Data excerpts

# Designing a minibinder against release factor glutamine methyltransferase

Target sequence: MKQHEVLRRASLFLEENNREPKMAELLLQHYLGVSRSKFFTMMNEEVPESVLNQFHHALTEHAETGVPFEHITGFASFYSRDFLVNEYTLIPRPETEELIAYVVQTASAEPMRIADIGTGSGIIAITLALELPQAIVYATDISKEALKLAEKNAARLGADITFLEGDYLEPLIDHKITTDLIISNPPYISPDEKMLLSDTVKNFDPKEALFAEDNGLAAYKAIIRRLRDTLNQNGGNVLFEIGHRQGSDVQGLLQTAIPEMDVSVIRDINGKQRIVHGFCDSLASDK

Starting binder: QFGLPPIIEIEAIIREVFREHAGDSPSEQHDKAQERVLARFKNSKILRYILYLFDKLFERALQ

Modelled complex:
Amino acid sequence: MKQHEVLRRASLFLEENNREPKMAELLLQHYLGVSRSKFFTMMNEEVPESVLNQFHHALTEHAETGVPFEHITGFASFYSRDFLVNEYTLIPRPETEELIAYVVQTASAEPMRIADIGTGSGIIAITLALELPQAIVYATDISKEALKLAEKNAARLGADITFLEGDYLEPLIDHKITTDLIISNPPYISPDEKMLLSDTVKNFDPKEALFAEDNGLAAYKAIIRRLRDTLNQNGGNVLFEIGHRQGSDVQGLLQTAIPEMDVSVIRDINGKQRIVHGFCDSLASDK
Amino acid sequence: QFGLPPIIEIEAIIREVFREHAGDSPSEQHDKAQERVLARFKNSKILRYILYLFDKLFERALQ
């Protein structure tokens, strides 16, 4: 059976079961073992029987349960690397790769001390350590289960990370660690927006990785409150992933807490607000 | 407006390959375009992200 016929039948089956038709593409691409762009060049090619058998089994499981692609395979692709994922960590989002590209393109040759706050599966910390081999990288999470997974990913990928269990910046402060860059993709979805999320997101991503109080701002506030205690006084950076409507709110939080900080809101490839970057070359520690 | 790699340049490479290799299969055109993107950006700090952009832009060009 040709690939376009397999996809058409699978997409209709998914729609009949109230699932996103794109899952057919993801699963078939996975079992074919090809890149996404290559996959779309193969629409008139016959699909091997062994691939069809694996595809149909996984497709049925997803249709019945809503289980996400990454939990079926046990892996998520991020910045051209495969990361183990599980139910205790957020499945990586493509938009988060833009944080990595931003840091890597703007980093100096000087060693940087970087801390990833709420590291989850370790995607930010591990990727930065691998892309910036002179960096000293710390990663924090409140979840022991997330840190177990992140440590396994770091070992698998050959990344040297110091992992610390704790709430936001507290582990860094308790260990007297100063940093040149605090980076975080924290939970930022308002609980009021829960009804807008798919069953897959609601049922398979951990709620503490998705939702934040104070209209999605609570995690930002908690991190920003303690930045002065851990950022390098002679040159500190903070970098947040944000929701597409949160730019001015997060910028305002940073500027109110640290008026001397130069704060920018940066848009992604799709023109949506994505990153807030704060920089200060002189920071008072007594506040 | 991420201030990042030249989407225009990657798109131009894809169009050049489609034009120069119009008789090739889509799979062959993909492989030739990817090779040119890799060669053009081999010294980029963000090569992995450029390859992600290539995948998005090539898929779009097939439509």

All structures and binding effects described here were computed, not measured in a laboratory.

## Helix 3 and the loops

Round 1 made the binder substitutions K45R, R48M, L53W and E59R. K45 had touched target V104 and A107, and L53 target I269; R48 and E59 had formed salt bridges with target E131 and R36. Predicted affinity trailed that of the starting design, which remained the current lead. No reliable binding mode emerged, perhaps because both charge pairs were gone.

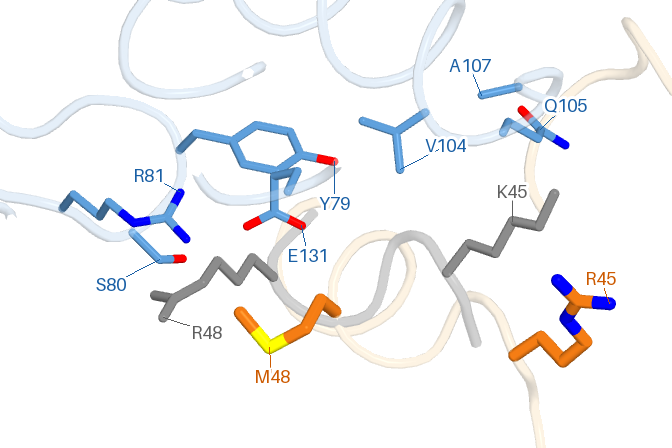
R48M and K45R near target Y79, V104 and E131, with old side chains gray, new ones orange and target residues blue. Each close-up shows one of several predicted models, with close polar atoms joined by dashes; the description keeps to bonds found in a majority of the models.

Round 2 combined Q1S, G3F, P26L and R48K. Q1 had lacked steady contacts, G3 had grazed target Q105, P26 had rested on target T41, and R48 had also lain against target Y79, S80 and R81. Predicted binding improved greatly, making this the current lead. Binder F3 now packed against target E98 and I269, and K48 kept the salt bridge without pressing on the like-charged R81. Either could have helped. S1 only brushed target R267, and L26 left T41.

» **REQUIRED ACTION**: Give the data above again in full and unchanged, skipping the pictures.

» **TASK RESPONSE**:
# Designing a minibinder against release factor glutamine methyltransferase

Target sequence: MKQHEVLRRASLFLEENNREPKMAELLLQHYLGVSRSKFFTMMNEEVPESVLNQFHHALTEHAETGVPFEHITGFASFYSRDFLVNEYTLIPRPETEELIAYVVQTASAEPMRIADIGTGSGIIAITLALELPQAIVYATDISKEALKLAEKNAARLGADITFLEGDYLEPLIDHKITTDLIISNPPYISPDEKMLLSDTVKNFDPKEALFAEDNGLAAYKAIIRRLRDTLNQNGGNVLFEIGHRQGSDVQGLLQTAIPEMDVSVIRDINGKQRIVHGFCDSLASDK

Starting binder: QFGLPPIIEIEAIIREVFREHAGDSPSEQHDKAQERVLARFKNSKILRYILYLFDKLFERALQ

Modelled complex:
Amino acid sequence: MKQHEVLRRASLFLEENNREPKMAELLLQHYLGVSRSKFFTMMNEEVPESVLNQFHHALTEHAETGVPFEHITGFASFYSRDFLVNEYTLIPRPETEELIAYVVQTASAEPMRIADIGTGSGIIAITLALELPQAIVYATDISKEALKLAEKNAARLGADITFLEGDYLEPLIDHKITTDLIISNPPYISPDEKMLLSDTVKNFDPKEALFAEDNGLAAYKAIIRRLRDTLNQNGGNVLFEIGHRQGSDVQGLLQTAIPEMDVSVIRDINGKQRIVHGFCDSLASDK
Amino acid sequence: QFGLPPIIEIEAIIREVFREHAGDSPSEQHDKAQERVLARFKNSKILRYILYLFDKLFERALQ
């Protein structure tokens, strides 16, 4: 059976079961073992029987349960690397790769001390350590289960990370660690927006990785409150992933807490607000 | 407006390959375009992200 016929039948089956038709593409691409762009060049090619058998089994499981692609395979692709994922960590989002590209393109040759706050599966910390081999990288999470997974990913990928269990910046402060860059993709979805999320997101991503109080701002506030205690006084950076409507709110939080900080809101490839970057070359520690 | 790699340049490479290799299969055109993107950006700090952009832009060009 040709690939376009397999996809058409699978997409209709998914729609009949109230699932996103794109899952057919993801699963078939996975079992074919090809890149996404290559996959779309193969629409008139016959699909091997062994691939069809694996595809149909996984497709049925997803249709019945809503289980996400990454939990079926046990892996998520991020910045051209495969990361183990599980139910205790957020499945990586493509938009988060833009944080990595931003840091890597703007980093100096000087060693940087970087801390990833709420590291989850370790995607930010591990990727930065691998892309910036002179960096000293710390990663924090409140979840022991997330840190177990992140440590396994770091070992698998050959990344040297110091992992610390704790709430936001507290582990860094308790260990007297100063940093040149605090980076975080924290939970930022308002609980009021829960009804807008798919069953897959609601049922398979951990709620503490998705939702934040104070209209999605609570995690930002908690991190920003303690930045002065851990950022390098002679040159500190903070970098947040944000929701597409949160730019001015997060910028305002940073500027109110640290008026001397130069704060920018940066848009992604799709023109949506994505990153807030704060920089200060002189920071008072007594506040 | 991420201030990042030249989407225009990657798109131009894809169009050049489609034009120069119009008789090739889509799979062959993909492989030739990817090779040119890799060669053009081999010294980029963000090569992995450029390859992600290539995948998005090539898929779009097939439509």

All structures and binding effects described here were computed, not measured in a laboratory.

## Helix 3 and the loops

Round 1 made the binder substitutions K45R, R48M, L53W and E59R. K45 had touched target V104 and A107, and L53 target I269; R48 and E59 had formed salt bridges with target E131 and R36. Predicted affinity trailed that of the starting design, which remained the current lead. No reliable binding mode emerged, perhaps because both charge pairs were gone.

R48M and K45R near target Y79, V104 and E131, with old side chains gray, new ones orange and target residues blue. Each close-up shows one of several predicted models, with close polar atoms joined by dashes; the description keeps to bonds found in a majority of the models.

Round 2 combined Q1S, G3F, P26L and R48K. Q1 had lacked steady contacts, G3 had grazed target Q105, P26 had rested on target T41, and R48 had also lain against target Y79, S80 and R81. Predicted binding improved greatly, making this the current lead. Binder F3 now packed against target E98 and I269, and K48 kept the salt bridge without pressing on the like-charged R81. Either could have helped. S1 only brushed target R267, and L26 left T41.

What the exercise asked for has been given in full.